The perfect cone of Sri Kanda, the Sacred Mountain, looked very close today as it towered above the central plain. Since the beginning of history, it had struck awe into the heart of every man who saw it. Always, Kalidasa was aware of its brooding presence, and of the power that it symbolized.
And yet the Mahanayake Thero had no armies, no screaming war elephants tossing brazen tusks as they charged into battle. The High Priest was only an old man in an orange robe, whose sole material possessions were a begging bowl and a palm leaf to shield him from the sun. While the lesser monks and acolytes chanted the scriptures around him, he merely sat in cross-legged silenceand somehow tampered with the destinies of kings. It was very strange....

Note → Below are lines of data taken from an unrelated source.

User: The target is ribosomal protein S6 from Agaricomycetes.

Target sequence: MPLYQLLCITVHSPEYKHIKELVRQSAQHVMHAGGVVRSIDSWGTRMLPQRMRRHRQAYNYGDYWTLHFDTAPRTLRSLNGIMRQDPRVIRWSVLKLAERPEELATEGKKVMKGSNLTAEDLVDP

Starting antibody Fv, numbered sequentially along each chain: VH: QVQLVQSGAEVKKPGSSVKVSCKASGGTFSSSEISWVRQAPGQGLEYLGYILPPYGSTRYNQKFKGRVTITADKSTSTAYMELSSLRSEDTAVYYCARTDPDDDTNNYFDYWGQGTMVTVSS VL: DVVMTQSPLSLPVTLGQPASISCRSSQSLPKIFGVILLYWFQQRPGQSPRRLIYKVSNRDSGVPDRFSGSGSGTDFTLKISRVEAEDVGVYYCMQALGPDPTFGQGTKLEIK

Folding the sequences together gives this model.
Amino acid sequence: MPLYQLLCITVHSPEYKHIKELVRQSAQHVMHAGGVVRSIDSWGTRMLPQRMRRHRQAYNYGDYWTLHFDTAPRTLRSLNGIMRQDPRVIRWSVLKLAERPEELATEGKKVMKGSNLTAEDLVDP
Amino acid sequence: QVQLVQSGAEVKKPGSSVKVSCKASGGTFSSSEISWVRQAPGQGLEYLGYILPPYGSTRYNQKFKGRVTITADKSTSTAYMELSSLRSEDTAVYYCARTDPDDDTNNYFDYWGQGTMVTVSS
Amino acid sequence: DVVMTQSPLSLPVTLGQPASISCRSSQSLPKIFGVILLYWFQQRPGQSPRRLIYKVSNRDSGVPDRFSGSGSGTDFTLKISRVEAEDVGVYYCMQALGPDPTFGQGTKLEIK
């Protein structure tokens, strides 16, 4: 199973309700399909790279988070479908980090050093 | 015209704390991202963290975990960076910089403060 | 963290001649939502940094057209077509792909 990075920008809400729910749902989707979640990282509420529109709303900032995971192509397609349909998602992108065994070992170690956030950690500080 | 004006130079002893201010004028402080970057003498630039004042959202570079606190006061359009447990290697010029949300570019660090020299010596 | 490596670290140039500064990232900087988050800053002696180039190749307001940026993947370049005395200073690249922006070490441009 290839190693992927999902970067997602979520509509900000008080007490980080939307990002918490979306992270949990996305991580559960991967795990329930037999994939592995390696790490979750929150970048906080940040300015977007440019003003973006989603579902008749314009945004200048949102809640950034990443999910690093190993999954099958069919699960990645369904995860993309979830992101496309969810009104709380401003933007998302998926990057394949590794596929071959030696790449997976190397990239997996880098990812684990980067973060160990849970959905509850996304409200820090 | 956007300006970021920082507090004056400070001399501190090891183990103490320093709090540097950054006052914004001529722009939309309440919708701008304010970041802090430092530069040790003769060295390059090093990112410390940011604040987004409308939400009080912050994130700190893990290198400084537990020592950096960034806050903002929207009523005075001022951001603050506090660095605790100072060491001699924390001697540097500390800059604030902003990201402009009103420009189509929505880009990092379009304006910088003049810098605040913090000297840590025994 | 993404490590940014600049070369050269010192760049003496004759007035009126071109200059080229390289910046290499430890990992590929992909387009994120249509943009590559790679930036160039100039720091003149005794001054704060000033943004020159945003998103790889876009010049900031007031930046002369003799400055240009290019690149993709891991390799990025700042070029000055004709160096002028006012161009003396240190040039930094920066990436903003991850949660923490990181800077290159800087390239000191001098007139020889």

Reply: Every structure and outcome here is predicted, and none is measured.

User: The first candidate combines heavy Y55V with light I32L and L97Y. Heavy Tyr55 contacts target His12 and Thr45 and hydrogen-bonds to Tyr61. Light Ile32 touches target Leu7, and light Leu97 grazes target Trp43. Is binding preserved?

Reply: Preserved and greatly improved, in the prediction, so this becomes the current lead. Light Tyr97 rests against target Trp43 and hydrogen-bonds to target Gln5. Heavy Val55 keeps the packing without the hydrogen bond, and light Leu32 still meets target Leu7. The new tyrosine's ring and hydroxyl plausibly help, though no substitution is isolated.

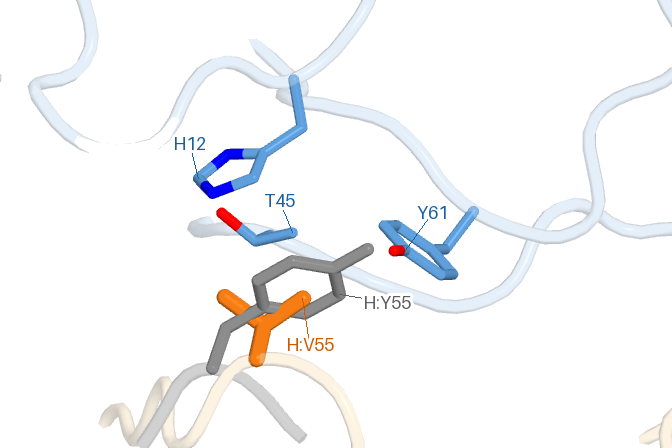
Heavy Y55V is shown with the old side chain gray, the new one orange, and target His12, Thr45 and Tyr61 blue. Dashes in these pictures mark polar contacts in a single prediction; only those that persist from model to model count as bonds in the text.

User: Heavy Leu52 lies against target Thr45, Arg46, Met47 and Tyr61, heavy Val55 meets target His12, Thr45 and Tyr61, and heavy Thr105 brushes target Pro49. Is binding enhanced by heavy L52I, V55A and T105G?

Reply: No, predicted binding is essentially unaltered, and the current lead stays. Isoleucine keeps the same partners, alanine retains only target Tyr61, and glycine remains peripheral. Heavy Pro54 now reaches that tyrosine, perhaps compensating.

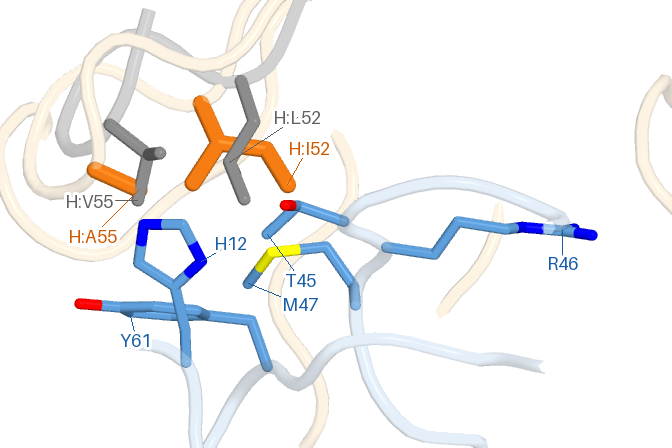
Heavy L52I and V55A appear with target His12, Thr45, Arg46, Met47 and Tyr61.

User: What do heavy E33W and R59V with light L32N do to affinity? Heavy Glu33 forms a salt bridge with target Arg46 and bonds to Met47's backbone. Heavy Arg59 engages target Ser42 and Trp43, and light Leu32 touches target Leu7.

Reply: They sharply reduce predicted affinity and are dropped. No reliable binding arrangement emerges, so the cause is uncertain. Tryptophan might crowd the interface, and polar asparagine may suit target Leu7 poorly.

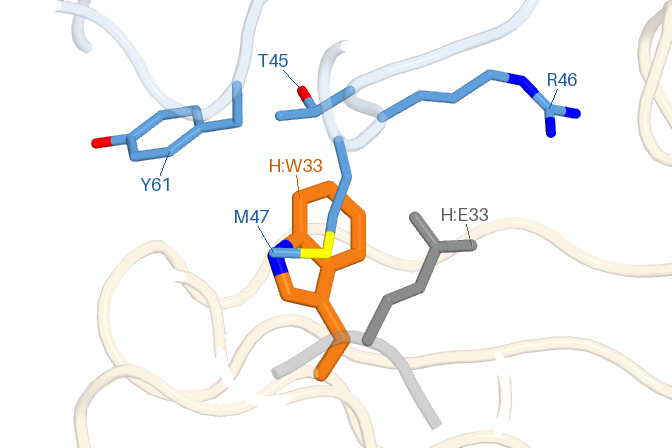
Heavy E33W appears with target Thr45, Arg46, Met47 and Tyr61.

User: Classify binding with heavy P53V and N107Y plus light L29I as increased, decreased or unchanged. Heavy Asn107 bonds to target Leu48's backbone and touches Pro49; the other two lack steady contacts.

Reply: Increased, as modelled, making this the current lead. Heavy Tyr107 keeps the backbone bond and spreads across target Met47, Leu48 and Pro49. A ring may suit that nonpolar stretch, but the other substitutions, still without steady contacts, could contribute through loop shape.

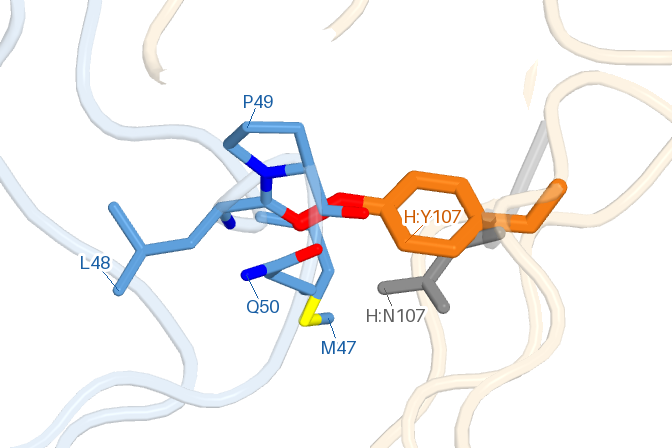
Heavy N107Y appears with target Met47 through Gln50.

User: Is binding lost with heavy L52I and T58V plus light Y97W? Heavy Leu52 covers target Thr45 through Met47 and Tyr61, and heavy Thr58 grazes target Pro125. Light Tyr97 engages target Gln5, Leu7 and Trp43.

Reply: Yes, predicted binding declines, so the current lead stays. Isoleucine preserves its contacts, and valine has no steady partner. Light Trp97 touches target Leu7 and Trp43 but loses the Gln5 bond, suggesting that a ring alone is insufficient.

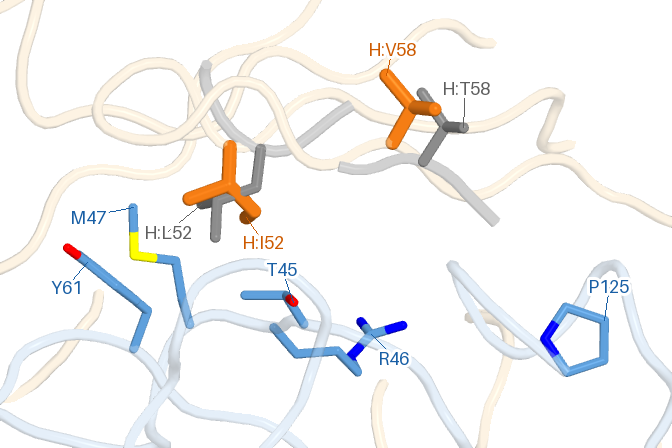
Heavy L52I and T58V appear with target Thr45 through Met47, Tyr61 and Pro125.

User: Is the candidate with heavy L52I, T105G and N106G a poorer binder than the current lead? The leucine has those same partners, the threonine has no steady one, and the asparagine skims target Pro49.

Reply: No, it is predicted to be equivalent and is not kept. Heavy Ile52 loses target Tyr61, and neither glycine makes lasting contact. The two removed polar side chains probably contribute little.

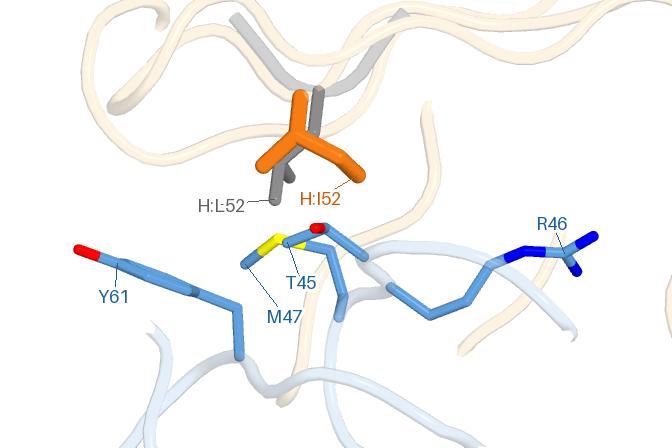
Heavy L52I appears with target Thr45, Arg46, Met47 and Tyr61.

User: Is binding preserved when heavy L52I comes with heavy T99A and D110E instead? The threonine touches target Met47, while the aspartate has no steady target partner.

The air was so clear today that Kalidasa could see the temple, dwarfed by distance to a tiny white arrowhead on the very summit of Sri Kanda. It did not look like any work of man, and it reminded the King of the still-greater mountains he had glimpsed in his youth, when he had been half guest, half hostage at the court of Mahinda the Great. All the giants that guarded Mahindas empire bore such crowns, formed of a dazzling, crystalline substance for which there was no word in the language of Taprobane. The Hindus believed that it was a kind of water, magically transformed, but Kalidasa laughed at such superstitions.